* _DATASET EXCERPTS_:
################

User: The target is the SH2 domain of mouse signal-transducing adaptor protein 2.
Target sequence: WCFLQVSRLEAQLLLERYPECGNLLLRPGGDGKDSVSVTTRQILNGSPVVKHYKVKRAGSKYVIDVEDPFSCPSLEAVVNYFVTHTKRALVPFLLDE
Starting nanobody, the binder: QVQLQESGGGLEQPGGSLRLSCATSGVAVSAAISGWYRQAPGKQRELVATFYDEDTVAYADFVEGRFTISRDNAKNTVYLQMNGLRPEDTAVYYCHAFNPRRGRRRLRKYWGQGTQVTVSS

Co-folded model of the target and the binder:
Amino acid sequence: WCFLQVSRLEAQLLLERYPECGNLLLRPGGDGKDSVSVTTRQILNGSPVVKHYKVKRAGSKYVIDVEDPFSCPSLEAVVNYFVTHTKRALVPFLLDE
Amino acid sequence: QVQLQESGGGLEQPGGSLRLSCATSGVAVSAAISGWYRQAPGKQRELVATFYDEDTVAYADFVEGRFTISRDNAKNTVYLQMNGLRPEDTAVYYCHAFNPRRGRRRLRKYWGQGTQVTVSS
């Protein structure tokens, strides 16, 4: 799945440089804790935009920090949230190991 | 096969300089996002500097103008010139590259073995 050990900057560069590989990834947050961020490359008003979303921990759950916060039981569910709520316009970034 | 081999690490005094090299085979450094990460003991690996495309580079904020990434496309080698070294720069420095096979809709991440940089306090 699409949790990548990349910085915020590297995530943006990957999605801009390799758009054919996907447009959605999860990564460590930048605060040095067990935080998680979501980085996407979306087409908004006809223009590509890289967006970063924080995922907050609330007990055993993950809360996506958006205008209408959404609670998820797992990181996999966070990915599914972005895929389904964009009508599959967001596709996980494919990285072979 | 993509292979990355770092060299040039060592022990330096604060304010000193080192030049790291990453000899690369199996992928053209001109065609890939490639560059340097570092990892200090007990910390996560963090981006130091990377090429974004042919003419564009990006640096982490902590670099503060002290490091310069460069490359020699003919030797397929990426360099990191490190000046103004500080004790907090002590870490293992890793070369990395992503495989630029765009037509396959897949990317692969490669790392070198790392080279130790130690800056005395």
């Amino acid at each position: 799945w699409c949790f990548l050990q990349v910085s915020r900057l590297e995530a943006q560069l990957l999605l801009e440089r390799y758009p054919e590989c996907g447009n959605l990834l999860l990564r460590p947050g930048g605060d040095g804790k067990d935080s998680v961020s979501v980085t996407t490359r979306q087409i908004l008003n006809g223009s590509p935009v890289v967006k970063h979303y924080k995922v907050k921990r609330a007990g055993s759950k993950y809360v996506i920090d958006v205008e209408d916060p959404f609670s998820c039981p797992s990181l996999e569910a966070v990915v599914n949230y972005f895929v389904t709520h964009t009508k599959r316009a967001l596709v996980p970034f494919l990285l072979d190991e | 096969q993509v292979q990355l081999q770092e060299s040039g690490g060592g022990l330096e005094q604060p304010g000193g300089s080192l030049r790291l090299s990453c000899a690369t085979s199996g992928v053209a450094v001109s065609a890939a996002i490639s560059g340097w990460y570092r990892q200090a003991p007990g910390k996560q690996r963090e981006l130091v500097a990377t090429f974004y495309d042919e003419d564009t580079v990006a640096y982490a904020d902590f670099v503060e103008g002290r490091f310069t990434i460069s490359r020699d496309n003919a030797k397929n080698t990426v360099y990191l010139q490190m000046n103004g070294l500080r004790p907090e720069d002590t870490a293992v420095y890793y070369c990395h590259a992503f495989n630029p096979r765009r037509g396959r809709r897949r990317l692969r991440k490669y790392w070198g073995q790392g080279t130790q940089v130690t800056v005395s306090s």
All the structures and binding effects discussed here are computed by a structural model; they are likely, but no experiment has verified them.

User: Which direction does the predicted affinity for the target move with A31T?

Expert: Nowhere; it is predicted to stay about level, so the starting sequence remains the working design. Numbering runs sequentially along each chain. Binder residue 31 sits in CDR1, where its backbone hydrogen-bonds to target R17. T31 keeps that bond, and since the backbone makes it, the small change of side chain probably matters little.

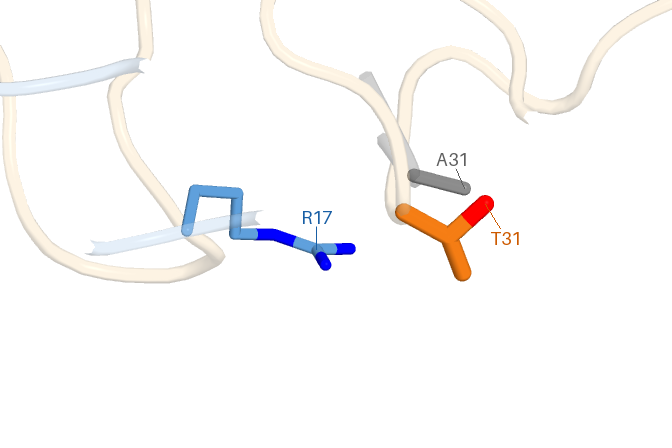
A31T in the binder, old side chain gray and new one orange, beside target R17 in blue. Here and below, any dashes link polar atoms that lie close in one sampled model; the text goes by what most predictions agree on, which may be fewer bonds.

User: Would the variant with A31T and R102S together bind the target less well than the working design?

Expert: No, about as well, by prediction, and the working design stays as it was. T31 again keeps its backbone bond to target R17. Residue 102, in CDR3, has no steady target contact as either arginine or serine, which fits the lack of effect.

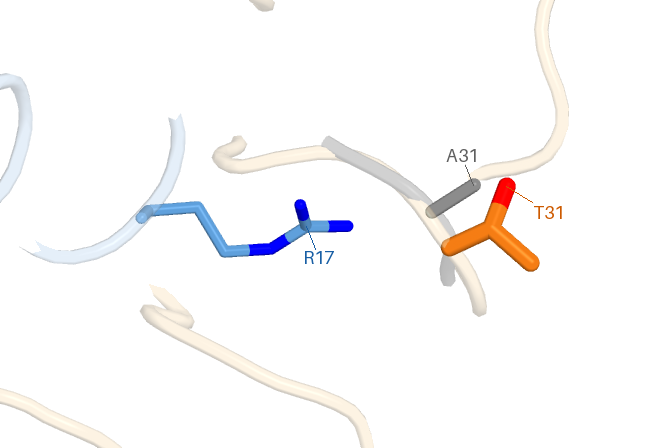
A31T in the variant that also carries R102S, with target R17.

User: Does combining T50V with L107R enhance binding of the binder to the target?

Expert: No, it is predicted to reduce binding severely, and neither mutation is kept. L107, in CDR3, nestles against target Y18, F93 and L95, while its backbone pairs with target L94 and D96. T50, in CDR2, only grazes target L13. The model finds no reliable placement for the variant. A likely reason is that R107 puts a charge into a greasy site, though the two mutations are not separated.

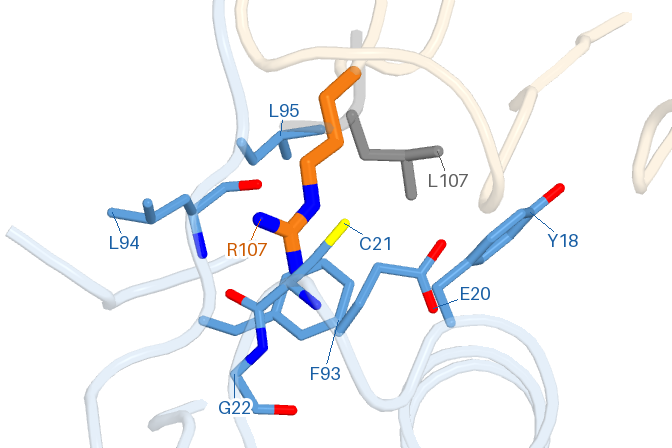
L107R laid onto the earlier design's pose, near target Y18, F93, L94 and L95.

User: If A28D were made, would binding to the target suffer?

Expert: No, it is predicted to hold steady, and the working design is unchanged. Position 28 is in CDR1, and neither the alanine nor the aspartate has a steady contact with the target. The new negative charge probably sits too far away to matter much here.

################

* _WORK INSTRUCTIONS_: Working from the material above, restate word for word the lines between the line with "L107R laid onto" and the line with "User: If A28D", both included, and only those.

* _RESPONSE TO THIS EXERCISE_:
L107R laid onto the earlier design's pose, near target Y18, F93, L94 and L95.

User: If A28D were made, would binding to the target suffer?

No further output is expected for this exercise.